Some of the chapters are unsettling. I had to put the book down a few times while reading a section on New York City investigators who deal with animal abuse cases. And the section on factory farming is yet another indictment of a horrific industry.

Akhtar writes of meeting one of hundreds of pigs jammed together, destined for slaughter:

“I remove my right glove, crouch down in front of the pig nearest me, gaze into her eyes, caress her snout and say, ‘You poor baby. What a sweet little girl.’ But human comfort is not something she recognizes. Her eyes look to someplace beyond me. She jams her head against the bars, up and down, foam frothing around her like the other pigs…No one in their right mind could look at these pigs and not immediately see that they have gone mad.”

Enjoy your bacon.

Take these chapters as evidence that while empathy may be a worthy emotion, not everyone has it.  

Fortunately, some of us do. Akhtar tells the story of a Japanese man she says decided to “willingly sentence himself to death” by staying in the area contaminated by radiation after the deadly 2011 earthquake and nuclear reactor disaster in Fukushima.

Naoto Matsumura chose to care for the relatively few animals still alive after they were abandoned by panicked humans. “’I couldn’t leave the animals behind,’ Matsumura told reporters. ‘To me, animals and people are equal.’”

Akhtar the physician writes, “Although the effects of radiation exposure aren’t evident, changes are happening deep in his cells as they slowly divide into cancerous mutants that will one day hijack his body — that is, if he lives long enough.”

Occasionally, the reader may have trouble following the book’s narrative. Sylvester the dog pops up from time to time in somewhat unexpected places, but he is usually welcome, even if we are not sure exactly how he got in. Think of him as empathy incarnate and it makes sense.

Akhtar writes, “When we encounter another animal, no matter how fleeting the moment may be, we know that we are not alone. And that is comforting.”

In the end, if we and other animals do create a symphony, it is as much one by the industrial rock band Throbbing Gristle as it is by Akhtar’s beloved Mozart. The dissonant chords are heard as often as the beautiful harmonies.
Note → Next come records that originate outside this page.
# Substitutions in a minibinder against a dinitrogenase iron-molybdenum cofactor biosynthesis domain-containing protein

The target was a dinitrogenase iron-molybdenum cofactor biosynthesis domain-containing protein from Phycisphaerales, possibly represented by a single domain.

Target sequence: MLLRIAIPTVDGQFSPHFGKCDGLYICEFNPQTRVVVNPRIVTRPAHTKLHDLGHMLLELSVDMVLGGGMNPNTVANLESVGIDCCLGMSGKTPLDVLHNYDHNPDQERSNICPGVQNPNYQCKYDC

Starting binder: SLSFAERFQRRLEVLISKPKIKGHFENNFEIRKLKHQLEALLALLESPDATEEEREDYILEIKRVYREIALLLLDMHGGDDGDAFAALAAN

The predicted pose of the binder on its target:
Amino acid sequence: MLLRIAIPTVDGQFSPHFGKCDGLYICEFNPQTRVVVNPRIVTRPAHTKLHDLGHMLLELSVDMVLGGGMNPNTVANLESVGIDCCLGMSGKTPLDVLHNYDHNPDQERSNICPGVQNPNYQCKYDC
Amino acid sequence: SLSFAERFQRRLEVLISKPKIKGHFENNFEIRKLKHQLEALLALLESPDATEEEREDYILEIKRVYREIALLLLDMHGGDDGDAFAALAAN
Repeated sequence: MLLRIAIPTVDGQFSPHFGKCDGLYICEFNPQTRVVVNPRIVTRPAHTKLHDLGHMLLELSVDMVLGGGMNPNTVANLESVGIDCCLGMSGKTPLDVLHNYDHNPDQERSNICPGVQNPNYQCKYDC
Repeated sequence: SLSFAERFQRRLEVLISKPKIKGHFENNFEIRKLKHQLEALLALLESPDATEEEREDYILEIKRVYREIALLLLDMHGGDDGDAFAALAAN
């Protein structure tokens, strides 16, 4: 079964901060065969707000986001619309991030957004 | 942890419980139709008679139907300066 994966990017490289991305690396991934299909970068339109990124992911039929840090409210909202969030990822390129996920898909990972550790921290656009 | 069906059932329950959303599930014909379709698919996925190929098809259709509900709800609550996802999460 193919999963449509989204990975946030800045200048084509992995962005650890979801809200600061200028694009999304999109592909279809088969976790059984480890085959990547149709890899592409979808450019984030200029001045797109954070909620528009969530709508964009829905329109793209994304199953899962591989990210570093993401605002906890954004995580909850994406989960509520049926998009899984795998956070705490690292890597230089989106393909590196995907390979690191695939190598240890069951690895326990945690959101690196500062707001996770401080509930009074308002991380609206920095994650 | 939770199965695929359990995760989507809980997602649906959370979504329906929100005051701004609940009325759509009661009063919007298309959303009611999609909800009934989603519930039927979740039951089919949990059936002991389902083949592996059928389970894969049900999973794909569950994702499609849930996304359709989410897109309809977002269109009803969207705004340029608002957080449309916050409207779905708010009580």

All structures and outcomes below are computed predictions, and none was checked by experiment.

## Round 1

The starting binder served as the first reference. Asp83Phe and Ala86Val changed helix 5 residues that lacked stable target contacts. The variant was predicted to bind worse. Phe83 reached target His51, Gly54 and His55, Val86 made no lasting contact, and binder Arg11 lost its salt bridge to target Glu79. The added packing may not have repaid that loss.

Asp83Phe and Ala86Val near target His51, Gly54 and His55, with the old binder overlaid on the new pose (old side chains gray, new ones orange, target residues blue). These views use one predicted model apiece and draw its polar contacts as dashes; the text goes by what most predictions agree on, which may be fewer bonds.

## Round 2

But perhaps we are making progress. Akhtar also writes: “We are slowly acknowledging animals as their own, unique selves. We are starting to recognize animals not as what, but as who.”

After reading Our Symphony with Animals, I suggest you spend some time having a friendly talk with a sweet dog like Akhtar’s childhood friend Sylvester. It will do both of you good.

Sam Litzinger is a correspondent for CBS News. He volunteers at the Last Chance Animal Rescue in Waldorf, MD, where he is an unofficial puppy and kitten cuddler.